◆ EXERCISE
Within the entries below, how many lines carry the word "pose"? State the number and stop.

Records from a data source
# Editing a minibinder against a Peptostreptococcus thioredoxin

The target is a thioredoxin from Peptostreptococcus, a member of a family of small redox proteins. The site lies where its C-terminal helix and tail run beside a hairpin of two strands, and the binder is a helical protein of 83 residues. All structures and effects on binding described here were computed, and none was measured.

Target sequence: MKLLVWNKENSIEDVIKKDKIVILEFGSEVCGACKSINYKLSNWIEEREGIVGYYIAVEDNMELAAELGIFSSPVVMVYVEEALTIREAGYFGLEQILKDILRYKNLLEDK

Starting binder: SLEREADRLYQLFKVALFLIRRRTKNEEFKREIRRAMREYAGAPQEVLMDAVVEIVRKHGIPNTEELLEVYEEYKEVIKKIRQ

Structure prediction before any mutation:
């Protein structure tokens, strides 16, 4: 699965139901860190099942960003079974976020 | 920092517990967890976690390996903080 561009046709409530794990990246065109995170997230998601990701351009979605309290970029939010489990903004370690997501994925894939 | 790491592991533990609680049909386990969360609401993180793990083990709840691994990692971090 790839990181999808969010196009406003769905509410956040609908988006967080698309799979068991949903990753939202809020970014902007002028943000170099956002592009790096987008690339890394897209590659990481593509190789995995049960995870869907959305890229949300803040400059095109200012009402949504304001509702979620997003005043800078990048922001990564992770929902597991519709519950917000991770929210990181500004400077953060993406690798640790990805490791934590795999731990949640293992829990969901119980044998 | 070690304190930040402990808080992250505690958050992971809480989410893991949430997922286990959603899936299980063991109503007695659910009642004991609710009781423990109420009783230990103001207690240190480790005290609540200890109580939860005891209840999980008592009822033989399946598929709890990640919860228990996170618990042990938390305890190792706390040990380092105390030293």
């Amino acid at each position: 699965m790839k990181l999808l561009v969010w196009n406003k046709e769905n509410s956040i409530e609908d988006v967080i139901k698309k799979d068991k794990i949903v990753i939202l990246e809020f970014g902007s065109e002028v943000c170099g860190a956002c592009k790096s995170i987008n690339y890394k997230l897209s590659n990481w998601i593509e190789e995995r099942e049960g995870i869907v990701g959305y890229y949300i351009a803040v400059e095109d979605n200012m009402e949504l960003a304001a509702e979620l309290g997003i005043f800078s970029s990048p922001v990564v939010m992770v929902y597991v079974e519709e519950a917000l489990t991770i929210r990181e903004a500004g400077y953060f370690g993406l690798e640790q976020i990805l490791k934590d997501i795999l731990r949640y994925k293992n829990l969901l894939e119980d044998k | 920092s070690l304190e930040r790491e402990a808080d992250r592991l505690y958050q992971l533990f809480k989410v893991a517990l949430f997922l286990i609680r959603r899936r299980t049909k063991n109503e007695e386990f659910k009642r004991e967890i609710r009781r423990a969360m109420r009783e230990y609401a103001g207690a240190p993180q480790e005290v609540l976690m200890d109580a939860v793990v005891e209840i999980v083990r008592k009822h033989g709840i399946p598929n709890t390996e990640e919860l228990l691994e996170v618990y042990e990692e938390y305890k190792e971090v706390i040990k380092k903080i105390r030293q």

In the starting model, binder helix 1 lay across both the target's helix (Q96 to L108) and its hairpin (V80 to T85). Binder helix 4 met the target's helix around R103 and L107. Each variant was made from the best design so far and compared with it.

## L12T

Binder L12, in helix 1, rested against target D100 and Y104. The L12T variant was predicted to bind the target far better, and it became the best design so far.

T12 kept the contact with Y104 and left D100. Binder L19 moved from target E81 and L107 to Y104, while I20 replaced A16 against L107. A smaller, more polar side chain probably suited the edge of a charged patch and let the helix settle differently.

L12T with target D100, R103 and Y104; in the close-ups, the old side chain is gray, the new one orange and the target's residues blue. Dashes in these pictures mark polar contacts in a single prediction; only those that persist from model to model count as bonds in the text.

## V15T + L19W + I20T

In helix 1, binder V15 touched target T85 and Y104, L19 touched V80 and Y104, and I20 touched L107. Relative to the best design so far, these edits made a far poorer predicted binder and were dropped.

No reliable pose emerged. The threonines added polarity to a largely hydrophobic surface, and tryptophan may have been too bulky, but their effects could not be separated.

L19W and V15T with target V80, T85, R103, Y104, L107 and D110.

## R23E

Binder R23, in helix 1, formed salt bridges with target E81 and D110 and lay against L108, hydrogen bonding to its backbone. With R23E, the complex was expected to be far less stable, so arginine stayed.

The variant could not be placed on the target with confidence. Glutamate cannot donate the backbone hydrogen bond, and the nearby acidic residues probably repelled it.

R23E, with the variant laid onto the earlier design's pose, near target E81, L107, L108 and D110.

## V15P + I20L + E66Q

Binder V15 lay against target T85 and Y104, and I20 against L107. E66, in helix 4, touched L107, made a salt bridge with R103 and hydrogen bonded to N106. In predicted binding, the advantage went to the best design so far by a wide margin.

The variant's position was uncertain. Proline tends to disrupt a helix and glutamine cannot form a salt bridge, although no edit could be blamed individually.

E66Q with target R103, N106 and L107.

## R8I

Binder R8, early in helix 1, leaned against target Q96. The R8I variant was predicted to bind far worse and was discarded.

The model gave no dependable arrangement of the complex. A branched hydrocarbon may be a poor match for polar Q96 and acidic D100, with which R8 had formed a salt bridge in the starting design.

◆ RESPONSE FOR THIS EXERCISE
2